My group came an honourable second place, having got started first – so let that be a lesson to you: the first flame doesn’t always last the longest.

You want to gather your dry wood (your baby twiglets, medium twigs and big branches) and have it all laid out and sorted before you light anything. We were given cotton wool but I’m told that the army uses tampons as a shortcut for making fires.

In the real wild, you’re looking for dry moss instead. Stick your cotton or moss on the ground and using a flint device or lighter, spark it up and quickly get your twiglets on the flames, creating a square shape around the cotton. Once they’ve caught light, move onto your bigger twigs – ensuring that the flames have plenty of oxygen to grow. Finally, move onto the bigger sticks. 

We were taught how to start fires in the wild (Picture: Miranda Larbi)

Over the course of the weekend, we’d learnt to find our own food in the woods and how to make a fire on which we could cook our foraged finds. 

The takeaway

It’s hard to pinpoint what Thera-Sea is but one thing’s for certain: I didn’t want to leave. I wanted to stay for at least another few days – if not longer.

The work you do there feels like only the very beginning but it’s enough to make positive changes back home. A week later and I’m still trying to choose foods that are made from five ingredients or fewer, turning off my phone at 9pm and not engaging in social media until I’m up and out of the house in the morning.
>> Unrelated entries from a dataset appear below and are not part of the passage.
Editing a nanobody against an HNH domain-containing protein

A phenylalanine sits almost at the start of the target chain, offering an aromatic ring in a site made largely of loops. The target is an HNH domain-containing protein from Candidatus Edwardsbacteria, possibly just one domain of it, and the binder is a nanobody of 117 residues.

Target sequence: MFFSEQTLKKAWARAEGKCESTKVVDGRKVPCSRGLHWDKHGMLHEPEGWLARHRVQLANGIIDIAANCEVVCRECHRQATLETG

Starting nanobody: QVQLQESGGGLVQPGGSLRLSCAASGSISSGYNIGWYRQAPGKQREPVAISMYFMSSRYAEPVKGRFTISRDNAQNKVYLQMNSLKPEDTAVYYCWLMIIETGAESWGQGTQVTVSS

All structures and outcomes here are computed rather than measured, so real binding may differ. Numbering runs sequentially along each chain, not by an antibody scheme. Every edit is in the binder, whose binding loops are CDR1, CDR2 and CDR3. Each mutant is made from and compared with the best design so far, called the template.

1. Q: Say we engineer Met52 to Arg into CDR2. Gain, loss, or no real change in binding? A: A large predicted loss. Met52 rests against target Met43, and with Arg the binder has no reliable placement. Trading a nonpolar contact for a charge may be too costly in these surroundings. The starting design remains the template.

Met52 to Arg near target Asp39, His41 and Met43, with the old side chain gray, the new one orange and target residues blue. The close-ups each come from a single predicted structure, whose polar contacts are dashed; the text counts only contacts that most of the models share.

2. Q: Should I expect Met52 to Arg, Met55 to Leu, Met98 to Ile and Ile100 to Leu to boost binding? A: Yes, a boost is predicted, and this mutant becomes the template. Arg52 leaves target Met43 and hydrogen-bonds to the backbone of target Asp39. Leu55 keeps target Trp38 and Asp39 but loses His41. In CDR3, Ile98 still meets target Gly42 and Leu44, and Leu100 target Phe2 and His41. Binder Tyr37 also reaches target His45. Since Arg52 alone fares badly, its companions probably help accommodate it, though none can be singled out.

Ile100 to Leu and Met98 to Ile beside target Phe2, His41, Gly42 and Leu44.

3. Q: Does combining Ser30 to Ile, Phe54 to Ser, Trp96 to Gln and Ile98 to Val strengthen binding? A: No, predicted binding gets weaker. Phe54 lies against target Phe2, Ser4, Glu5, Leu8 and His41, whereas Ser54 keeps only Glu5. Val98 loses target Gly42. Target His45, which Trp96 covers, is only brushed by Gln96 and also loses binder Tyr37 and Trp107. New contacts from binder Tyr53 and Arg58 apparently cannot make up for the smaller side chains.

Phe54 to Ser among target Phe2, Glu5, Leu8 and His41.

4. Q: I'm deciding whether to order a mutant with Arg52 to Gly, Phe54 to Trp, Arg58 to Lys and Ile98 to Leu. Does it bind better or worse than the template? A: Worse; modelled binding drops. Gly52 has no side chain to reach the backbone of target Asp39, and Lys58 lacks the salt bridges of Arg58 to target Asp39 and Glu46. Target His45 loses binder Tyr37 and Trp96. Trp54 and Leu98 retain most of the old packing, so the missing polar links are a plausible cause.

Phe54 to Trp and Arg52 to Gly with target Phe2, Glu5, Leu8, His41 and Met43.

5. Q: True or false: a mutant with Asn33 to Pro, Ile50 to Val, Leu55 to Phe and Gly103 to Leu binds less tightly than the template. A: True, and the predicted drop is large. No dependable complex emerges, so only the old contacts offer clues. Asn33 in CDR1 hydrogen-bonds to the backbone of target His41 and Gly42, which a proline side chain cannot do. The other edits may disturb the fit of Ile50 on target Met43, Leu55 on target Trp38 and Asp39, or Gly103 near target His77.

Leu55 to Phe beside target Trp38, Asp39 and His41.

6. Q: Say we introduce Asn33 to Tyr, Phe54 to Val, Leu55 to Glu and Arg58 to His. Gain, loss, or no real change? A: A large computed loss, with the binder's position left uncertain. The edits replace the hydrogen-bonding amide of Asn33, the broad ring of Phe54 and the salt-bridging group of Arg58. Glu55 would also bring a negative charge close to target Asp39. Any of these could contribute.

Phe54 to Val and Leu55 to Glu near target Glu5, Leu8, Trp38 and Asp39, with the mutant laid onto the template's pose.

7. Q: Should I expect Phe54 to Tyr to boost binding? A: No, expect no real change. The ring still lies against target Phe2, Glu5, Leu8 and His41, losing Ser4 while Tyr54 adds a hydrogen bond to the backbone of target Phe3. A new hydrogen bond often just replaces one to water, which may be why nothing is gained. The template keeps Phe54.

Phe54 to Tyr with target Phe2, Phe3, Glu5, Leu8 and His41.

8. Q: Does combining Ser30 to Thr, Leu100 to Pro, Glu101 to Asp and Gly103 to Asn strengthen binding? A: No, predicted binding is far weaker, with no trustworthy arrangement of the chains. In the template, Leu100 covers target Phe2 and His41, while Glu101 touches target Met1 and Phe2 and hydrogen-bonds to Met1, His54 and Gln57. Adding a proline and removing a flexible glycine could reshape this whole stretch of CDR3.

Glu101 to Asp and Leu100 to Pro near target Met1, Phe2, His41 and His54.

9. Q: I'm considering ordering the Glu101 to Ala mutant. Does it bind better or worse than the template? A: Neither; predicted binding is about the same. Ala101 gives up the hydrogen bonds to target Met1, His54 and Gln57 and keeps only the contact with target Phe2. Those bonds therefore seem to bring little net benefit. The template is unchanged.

My sleep is better, my concentration more solid and my gut is less bloated. 

Perhaps I do need help – I’m contemplating going back in the depths of winter to test my resolve in that river again!



The practical bit

Thera-Sea, off-grid rewilding retreats 

Prices for a place on the 2-night retreats start from £315, per person sharing. 

The Shepherd’s Hut (sleeping two) costs from £870 per person, based on two people sharing.
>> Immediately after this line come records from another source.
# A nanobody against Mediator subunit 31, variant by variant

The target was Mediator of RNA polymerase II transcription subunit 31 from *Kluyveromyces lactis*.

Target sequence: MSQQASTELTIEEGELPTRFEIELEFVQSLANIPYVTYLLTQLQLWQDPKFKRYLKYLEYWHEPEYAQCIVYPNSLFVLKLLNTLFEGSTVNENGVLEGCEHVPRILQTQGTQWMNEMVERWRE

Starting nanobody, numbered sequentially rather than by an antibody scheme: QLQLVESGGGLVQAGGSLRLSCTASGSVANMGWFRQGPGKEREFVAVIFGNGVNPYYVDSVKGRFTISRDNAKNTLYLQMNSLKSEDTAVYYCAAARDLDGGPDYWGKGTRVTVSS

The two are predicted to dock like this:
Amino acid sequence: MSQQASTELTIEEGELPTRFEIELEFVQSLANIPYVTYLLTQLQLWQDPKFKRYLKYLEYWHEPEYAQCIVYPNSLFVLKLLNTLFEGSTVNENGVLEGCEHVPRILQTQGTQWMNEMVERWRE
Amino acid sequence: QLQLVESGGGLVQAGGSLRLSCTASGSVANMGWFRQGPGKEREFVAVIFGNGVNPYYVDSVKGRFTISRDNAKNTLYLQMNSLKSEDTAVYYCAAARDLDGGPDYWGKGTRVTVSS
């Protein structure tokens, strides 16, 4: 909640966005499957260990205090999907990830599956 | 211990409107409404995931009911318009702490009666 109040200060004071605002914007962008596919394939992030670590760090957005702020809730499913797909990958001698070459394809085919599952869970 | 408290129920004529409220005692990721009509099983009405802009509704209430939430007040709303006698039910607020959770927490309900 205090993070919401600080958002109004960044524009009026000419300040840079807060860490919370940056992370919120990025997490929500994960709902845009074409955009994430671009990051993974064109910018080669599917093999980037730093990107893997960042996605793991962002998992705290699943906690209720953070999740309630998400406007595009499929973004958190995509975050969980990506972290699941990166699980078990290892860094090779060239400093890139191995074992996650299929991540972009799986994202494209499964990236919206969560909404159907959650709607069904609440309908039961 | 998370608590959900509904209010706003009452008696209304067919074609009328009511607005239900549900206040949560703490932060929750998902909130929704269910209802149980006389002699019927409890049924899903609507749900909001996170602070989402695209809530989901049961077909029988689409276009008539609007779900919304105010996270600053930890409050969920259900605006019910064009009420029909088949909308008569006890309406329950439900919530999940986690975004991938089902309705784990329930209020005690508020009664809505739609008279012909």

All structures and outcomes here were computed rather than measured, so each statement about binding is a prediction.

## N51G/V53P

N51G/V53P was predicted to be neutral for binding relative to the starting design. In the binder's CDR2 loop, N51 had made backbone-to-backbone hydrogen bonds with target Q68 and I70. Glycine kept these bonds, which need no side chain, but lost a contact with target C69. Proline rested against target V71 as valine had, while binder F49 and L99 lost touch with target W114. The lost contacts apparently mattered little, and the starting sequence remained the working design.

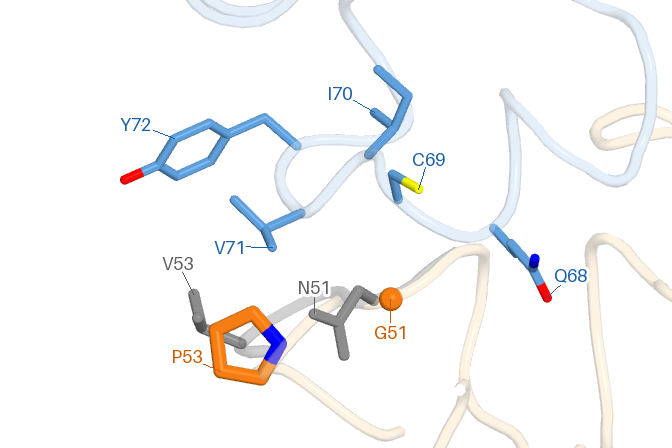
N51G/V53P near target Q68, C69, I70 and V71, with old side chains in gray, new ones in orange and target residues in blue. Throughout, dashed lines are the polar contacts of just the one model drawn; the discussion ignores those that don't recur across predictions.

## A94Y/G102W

The retreat is running on 6-8 November 2020 and then recommence in 2021 on the following dates: 19-21 March, 23-25 April, 18-20 May, 22-24 June, 10-12 September, 5-7 October, and 5-7 November. 
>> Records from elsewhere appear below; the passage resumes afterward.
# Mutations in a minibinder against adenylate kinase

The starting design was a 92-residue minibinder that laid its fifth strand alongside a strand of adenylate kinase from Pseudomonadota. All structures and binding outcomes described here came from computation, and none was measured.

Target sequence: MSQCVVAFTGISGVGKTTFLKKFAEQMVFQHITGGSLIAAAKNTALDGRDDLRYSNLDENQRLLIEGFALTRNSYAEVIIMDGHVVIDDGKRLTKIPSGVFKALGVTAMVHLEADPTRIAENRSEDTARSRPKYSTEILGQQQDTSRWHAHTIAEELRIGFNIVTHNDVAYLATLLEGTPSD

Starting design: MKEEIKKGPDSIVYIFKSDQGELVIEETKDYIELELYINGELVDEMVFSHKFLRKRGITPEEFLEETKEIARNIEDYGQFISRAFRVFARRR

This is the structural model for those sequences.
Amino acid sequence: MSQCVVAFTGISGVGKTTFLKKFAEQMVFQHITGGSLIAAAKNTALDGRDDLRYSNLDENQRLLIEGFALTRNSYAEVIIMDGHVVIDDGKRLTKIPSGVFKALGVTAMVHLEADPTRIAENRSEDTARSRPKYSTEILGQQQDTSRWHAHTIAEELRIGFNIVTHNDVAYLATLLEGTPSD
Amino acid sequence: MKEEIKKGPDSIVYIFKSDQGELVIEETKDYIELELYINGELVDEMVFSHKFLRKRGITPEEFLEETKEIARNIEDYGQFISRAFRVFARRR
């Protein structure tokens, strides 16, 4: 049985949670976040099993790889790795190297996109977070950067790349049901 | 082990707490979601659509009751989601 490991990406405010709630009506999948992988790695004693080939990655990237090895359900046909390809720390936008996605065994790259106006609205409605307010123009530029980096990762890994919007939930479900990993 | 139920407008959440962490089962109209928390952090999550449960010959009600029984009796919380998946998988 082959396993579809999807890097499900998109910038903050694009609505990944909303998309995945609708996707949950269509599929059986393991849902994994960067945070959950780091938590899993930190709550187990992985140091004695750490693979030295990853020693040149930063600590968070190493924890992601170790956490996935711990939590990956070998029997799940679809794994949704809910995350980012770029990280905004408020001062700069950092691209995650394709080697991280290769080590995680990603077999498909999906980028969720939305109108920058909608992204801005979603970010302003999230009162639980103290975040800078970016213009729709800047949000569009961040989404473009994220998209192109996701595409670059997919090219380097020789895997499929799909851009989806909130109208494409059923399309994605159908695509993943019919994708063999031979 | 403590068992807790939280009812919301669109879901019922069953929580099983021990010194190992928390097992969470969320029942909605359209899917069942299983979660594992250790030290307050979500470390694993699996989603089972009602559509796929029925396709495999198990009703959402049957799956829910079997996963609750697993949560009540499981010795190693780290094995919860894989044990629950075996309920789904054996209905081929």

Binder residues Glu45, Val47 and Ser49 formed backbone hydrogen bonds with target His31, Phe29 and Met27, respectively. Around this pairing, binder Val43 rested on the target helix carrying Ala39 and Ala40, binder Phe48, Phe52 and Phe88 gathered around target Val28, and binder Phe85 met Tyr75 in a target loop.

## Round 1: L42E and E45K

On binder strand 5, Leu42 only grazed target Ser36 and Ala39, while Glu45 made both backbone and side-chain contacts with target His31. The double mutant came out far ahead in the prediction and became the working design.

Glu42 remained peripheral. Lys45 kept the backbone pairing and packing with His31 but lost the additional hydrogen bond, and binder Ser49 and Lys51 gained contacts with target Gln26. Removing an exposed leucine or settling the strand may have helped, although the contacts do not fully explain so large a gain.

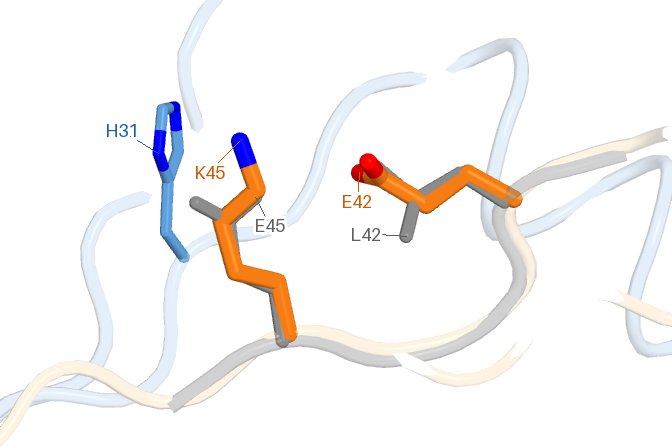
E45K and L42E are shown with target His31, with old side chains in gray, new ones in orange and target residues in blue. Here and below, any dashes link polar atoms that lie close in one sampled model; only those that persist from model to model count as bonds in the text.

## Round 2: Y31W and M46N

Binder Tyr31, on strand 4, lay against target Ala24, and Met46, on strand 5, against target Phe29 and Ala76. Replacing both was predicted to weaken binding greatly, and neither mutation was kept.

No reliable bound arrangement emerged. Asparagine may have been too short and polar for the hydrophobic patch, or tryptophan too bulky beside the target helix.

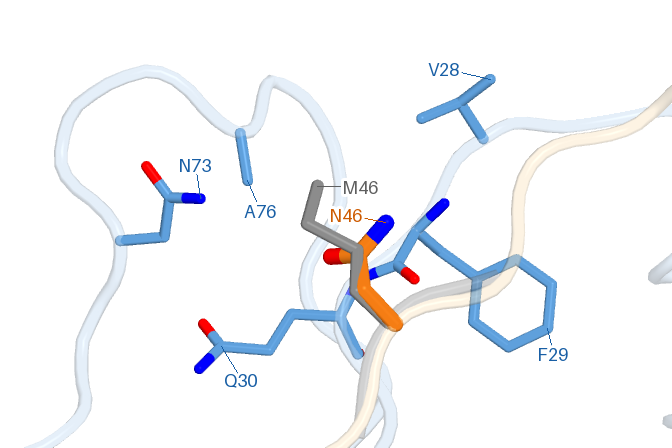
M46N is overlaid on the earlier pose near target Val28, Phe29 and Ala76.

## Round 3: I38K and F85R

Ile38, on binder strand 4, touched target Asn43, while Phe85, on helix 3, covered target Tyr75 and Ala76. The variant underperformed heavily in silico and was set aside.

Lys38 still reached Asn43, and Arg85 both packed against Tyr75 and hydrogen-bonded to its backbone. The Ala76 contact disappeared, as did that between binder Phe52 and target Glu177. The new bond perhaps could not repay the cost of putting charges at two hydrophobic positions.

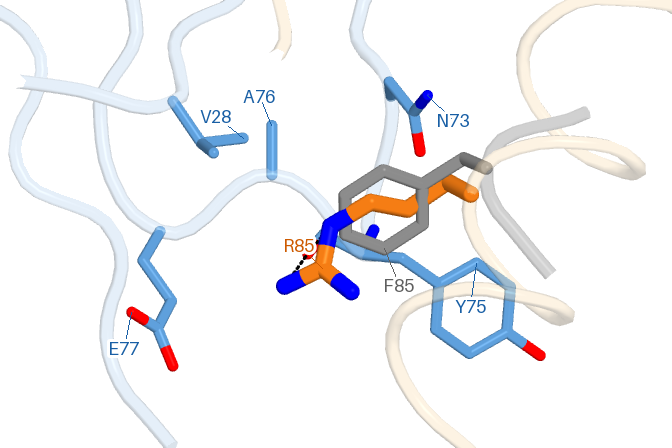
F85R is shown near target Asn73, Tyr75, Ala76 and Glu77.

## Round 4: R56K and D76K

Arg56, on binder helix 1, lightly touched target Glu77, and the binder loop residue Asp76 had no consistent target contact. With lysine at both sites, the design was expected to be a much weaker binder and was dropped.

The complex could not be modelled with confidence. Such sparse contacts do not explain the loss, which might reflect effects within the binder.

For more information and to book, visit www.thera-sea.co.uk or call 07958276247.

Travel with GWR

We spend down to Truro from Paddington on GWR. Splash out on a first-class return ticket (prices from £101) or grab a standard return for as little as £51. Tickets can be purchased from the GWR website: www.GWR.com

You’ve got two options once you arrive in Truro. Either take the bus to Trelissick National Trust Gardens and then walk to the King Harry Ferry. The Ferry is free for foot passengers and that’s then followed by a 20-minute walk to the venue – up hill. Alternatively, take a taxi directly to the venue (about a 40-minute journey from Truro) with A2B Taxis. Call them on: 01872 272989.